Detecting tumors early, patients will have more chances of successful treatment. Stage 1 or 2 tumors that are 4 centimeters or smaller and have not spread to the neck lymph nodes are more likely to be cured with surgery and radiation therapy. 

 

  1. Monitoring and Notes on oral cancer

The earlier oral cancer is diagnosed, the better the prognosis. For early cancer, more than 90% can survive more than 5 years after diagnosis. Patients in stage 2 or 3 have a 50% chance of surviving a full recovery for more than 5 years. However, even if the small tumor is completely treated, it is still possible for another type of oral cancer or head and neck cancer to recur, so long-term monitoring is needed. 

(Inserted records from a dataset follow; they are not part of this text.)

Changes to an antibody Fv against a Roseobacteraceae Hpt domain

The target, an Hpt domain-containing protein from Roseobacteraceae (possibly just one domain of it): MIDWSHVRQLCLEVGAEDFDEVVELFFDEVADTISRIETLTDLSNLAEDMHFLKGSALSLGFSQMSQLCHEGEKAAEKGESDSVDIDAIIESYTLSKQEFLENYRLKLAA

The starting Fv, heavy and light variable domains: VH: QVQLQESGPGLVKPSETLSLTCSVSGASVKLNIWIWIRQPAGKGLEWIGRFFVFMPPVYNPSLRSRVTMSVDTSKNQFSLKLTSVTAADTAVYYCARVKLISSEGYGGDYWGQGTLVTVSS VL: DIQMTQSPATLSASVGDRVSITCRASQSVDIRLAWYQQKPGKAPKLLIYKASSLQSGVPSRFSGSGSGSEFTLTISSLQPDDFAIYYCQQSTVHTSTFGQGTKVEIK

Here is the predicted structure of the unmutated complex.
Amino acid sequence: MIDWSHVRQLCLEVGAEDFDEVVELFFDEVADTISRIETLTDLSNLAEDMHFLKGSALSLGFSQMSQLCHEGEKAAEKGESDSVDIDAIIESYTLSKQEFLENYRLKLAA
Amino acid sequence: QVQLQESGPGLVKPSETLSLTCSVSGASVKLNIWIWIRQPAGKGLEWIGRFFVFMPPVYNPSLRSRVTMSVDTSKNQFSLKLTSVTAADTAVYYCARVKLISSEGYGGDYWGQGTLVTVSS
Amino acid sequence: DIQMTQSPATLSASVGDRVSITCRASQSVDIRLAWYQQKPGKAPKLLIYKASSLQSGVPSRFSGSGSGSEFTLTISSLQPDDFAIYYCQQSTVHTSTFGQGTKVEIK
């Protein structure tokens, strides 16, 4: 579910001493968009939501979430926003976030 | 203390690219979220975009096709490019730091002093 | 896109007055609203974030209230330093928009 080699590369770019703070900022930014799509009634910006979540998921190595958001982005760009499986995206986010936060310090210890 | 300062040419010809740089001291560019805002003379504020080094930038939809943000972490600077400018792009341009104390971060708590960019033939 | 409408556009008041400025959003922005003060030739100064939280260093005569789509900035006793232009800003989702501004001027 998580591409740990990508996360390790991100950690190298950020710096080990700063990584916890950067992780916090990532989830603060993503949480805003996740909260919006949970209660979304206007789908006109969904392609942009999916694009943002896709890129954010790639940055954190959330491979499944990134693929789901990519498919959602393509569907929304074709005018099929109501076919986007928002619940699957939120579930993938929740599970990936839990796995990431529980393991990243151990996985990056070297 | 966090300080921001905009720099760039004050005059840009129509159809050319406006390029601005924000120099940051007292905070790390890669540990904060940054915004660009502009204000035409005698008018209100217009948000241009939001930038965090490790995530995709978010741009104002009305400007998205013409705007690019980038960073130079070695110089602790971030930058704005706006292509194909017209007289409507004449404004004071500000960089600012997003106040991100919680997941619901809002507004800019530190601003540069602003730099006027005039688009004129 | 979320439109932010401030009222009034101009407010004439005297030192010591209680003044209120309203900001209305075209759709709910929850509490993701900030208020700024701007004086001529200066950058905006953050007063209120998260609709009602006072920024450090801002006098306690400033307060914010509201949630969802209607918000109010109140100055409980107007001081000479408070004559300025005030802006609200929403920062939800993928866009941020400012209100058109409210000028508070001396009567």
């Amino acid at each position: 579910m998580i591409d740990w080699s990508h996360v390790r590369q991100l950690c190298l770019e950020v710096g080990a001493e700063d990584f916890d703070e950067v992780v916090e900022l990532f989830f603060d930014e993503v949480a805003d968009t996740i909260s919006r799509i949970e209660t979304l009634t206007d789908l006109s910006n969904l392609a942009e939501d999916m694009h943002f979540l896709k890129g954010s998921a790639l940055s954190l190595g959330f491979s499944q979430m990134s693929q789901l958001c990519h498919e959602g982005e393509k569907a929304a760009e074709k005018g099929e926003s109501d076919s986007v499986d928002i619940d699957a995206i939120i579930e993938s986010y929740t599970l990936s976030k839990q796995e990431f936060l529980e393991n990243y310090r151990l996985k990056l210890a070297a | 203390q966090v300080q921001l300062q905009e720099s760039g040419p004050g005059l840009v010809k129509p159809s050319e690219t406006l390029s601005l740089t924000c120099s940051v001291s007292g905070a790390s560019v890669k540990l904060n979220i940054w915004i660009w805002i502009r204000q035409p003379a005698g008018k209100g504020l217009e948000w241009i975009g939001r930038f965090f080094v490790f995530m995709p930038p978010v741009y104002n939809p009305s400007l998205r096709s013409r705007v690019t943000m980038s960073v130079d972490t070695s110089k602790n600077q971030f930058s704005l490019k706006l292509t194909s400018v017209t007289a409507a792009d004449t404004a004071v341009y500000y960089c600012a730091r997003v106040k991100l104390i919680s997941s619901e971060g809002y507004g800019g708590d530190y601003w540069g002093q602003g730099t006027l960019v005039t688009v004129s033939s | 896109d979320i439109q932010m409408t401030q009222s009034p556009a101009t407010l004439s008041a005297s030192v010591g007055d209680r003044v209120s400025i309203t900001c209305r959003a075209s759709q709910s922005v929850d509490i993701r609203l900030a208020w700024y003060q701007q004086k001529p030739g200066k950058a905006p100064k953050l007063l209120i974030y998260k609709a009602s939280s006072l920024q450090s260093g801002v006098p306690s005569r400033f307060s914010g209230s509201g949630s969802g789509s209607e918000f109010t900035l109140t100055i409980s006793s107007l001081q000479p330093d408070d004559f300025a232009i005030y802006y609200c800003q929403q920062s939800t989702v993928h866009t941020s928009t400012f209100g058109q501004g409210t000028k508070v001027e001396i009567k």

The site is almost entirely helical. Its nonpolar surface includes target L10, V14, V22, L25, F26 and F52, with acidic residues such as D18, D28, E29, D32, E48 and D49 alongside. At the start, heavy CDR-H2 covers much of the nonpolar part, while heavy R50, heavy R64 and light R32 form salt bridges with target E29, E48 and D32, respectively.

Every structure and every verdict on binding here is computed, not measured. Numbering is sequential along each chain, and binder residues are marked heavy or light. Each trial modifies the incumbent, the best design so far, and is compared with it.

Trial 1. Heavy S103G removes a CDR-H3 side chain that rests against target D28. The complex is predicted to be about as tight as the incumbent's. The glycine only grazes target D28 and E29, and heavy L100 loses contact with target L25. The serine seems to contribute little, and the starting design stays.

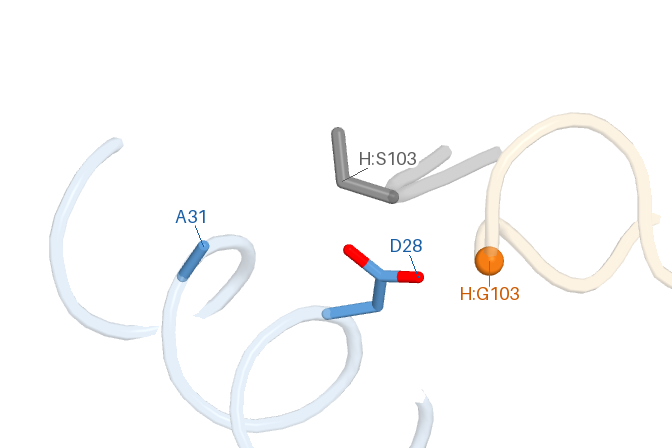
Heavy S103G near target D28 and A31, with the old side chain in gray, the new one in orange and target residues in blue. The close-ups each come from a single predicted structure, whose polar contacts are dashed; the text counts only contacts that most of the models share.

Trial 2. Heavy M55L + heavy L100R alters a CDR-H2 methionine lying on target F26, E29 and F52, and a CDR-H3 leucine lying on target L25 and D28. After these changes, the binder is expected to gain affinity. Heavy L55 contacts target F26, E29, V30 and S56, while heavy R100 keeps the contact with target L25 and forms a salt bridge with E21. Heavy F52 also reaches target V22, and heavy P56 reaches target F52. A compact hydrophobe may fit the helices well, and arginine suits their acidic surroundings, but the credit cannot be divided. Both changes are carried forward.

The biggest risk factors for oral cancer are people who drink alcohol and smoke. If you are or have been a smoker, you should pay attention to the symptoms and should see your doctor at least once a year to check for any abnormalities in your mouth that can be detected early if cancer occurs. 

Lip cancer is often caused by exposure to the sun. If your job requires a lot of exposure to the sun, avoid activities during the day when the sun is strongest, and use a sunshade, sunscreen and lip balm to protect yourself from the sun. sun.